The company has since installed a more efficient water processing system that uses water more efficiently and can also extract phosphor and sulfur materials worth 5 million yuan every year, the company says.

"The waste we discharged into Yangzter River has now been turned into a valuable material and resource for our by-products manufacturing," says Wangchuan, general manager of SinoChem Chongqing Fuling Chemicals.

In the 1980s, the factory consumed 120 tons of water to produce one ton of sulfuric acid, and only 2.81 tons of water in 2007, the company says.

Moreover, in the early 1990s, the water consumption for producing a ton of ammonium bicarbonate was 40 tons, compared to 2.03 tons last year, the company says.

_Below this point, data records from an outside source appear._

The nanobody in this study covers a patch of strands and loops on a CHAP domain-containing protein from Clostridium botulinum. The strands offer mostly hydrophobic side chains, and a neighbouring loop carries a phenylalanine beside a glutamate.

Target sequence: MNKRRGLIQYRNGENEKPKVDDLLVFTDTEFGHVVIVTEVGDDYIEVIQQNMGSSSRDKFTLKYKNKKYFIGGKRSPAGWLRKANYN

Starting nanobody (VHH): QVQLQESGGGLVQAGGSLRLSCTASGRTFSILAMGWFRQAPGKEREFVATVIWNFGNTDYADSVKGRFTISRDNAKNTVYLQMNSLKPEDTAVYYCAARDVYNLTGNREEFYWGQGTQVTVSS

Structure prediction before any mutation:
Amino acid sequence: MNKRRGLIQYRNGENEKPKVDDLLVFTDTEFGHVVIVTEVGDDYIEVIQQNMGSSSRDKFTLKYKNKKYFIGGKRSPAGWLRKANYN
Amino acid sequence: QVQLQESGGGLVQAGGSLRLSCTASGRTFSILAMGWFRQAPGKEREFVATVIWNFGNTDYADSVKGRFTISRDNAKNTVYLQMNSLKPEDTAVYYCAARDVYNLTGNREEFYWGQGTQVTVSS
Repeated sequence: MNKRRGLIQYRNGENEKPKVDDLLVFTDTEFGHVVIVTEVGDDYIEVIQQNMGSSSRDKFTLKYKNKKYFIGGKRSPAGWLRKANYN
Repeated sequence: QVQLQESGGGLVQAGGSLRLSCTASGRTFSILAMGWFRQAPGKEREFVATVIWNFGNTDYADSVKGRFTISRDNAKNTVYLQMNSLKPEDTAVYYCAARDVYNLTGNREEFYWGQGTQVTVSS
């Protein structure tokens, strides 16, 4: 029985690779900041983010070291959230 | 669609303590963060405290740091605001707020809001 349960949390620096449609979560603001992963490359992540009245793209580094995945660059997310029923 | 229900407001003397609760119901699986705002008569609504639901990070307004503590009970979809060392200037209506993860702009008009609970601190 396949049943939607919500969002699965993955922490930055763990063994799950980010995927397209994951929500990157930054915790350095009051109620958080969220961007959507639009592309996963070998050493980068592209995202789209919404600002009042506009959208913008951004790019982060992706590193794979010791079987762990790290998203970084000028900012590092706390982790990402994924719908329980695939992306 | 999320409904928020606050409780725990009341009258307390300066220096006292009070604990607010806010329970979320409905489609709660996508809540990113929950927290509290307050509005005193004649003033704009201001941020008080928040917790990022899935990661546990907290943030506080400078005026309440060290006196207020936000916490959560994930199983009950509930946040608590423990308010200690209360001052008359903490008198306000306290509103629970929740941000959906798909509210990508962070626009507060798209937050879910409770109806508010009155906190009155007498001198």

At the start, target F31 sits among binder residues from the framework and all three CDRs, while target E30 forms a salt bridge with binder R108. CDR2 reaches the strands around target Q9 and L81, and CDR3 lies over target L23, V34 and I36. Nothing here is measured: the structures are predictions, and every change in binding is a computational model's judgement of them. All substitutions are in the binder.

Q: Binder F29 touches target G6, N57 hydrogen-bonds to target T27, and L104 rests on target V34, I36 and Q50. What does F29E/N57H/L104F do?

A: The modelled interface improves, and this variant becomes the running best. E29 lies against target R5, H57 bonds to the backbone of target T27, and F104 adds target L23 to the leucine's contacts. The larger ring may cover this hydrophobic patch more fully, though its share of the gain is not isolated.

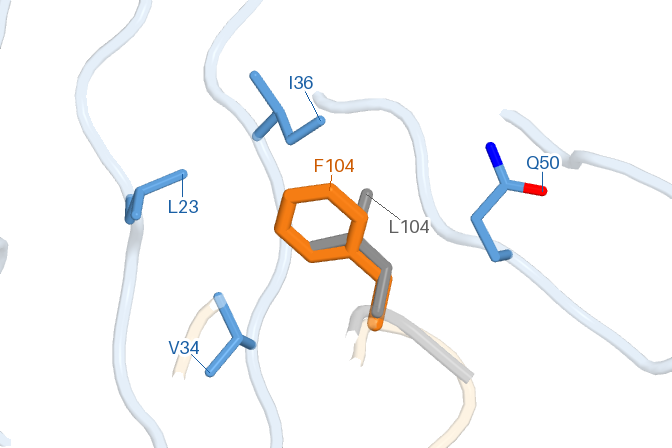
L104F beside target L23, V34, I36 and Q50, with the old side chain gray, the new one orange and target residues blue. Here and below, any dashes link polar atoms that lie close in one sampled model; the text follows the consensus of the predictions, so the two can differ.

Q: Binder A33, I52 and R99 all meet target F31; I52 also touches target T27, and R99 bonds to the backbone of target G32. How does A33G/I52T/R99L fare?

"The factory has expanded its production lines and enlarged capacity about tenfold since the factory was built. However, the source water pumping equipment is still the original equipment, yet the industrial water consumption has not increased sharply," says Wang Chuan.

Developing recycling business

Many companies may feel that pouring money into environmental protection is unprofitable, but as Wang points out SinoChem's investment has been paid back.

The company has made a big effort to develop its recycling business and changed the old business mode of "resource- product- waste-discharge" into the new recycling business mode "resource-product-renewed resources- byproducts".

Since 2004, the company has invested 80 million yuan in upgrading and introducing recycling and anti-pollution equipment.

The huge amount of gypsum residue waste generated by phosphorous ammonia fertilizer manufacturing also used to be a big headache for Sinochem.

In 2006, the company invested 30 million yuan to build a cement plant with an annual capacity of 200,000 tons and a gypsum plant with 100,000 tons of annual capacity.

Thanks to these two plants, the gypsum residue waste is used to make cement and land plaster, a new construction material, using 400,000 tons of phosphorus gypsum every year. The residue generated in manufacturing sulfuric acid with sulfuric iron ore was also used as an additive in cement production.

Sulfuric acid production also generates a large amount of heat energy. To make better use of it, the company has installed a system that can use the waste heat to generate electricity and supply heating for the factory buildings. Last year, the waste heat electricity system generated 60 million kW/h of electricity, saving 18 million yuan in energy costs.